▶ WHAT NEEDS TO BE DONE: Begin with the line in which "Leucine in place of Ala41 and" appears and end with the final line of the entries. Retype each one exactly and add nothing.

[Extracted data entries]
++++++++++++++++++++

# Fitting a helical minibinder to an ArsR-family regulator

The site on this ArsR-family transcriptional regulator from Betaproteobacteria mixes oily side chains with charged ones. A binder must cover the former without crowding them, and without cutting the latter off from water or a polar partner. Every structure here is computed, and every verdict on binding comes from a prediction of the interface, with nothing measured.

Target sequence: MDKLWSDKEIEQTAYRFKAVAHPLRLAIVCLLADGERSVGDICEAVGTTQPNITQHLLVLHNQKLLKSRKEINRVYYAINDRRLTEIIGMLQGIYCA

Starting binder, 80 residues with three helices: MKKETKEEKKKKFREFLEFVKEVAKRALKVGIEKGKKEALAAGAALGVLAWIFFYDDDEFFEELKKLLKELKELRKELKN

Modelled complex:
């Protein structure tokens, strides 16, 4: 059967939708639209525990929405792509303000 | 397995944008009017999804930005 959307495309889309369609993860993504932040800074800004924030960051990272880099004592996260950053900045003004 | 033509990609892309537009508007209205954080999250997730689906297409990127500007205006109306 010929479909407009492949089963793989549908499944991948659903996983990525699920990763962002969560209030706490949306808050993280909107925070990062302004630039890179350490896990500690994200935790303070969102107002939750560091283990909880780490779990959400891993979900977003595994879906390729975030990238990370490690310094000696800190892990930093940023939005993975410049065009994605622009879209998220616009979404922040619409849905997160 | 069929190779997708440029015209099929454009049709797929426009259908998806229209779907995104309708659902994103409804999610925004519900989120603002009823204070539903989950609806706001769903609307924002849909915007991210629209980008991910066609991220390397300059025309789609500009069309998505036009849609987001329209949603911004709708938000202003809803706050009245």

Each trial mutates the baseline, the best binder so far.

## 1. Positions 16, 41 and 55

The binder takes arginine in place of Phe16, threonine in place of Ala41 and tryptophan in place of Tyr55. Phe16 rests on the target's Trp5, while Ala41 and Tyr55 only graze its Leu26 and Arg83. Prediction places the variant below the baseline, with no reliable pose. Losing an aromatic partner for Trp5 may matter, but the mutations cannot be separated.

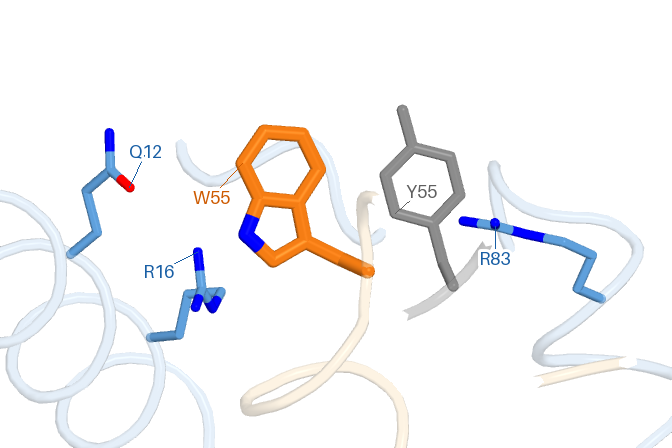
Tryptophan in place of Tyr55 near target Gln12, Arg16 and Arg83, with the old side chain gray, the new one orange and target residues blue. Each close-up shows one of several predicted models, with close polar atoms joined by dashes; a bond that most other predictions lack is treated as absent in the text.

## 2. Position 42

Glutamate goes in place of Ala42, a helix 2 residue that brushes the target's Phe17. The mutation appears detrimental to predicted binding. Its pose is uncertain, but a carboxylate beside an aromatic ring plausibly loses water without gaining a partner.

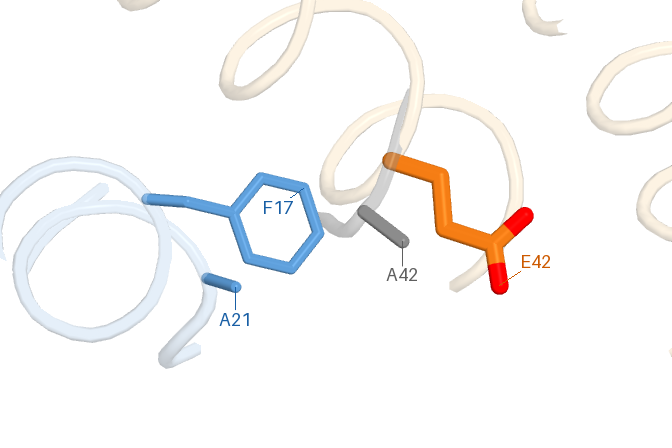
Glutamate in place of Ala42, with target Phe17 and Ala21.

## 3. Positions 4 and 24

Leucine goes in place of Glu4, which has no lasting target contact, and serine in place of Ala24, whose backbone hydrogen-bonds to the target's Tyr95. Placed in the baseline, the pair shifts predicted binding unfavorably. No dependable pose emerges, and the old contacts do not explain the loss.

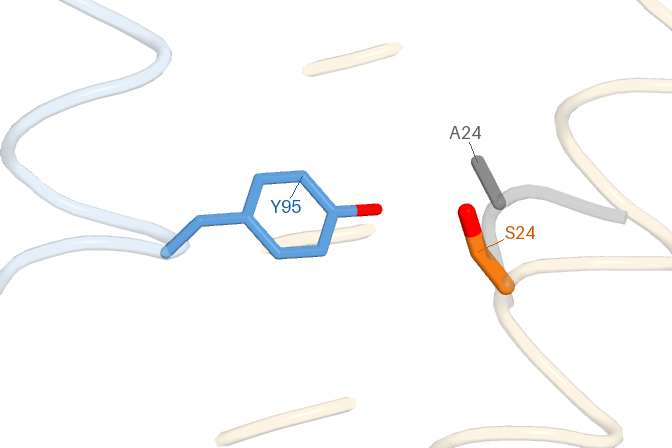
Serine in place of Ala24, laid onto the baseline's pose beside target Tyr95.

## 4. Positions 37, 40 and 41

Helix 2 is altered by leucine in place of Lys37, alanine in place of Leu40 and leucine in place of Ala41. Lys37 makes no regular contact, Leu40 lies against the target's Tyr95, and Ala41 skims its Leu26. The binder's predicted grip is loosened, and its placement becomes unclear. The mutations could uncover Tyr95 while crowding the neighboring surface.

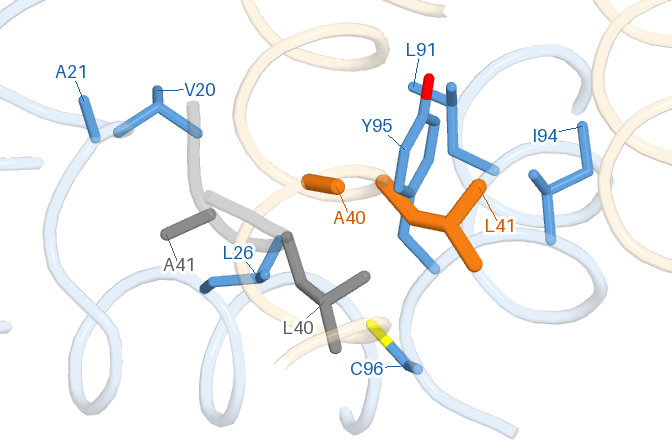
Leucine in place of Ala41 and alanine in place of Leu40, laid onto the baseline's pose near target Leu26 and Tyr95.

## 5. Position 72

++++++++++++++++++++

▶ ANSWER BOX:
Leucine in place of Ala41 and alanine in place of Leu40, laid onto the baseline's pose near target Leu26 and Tyr95.

## 5. Position 72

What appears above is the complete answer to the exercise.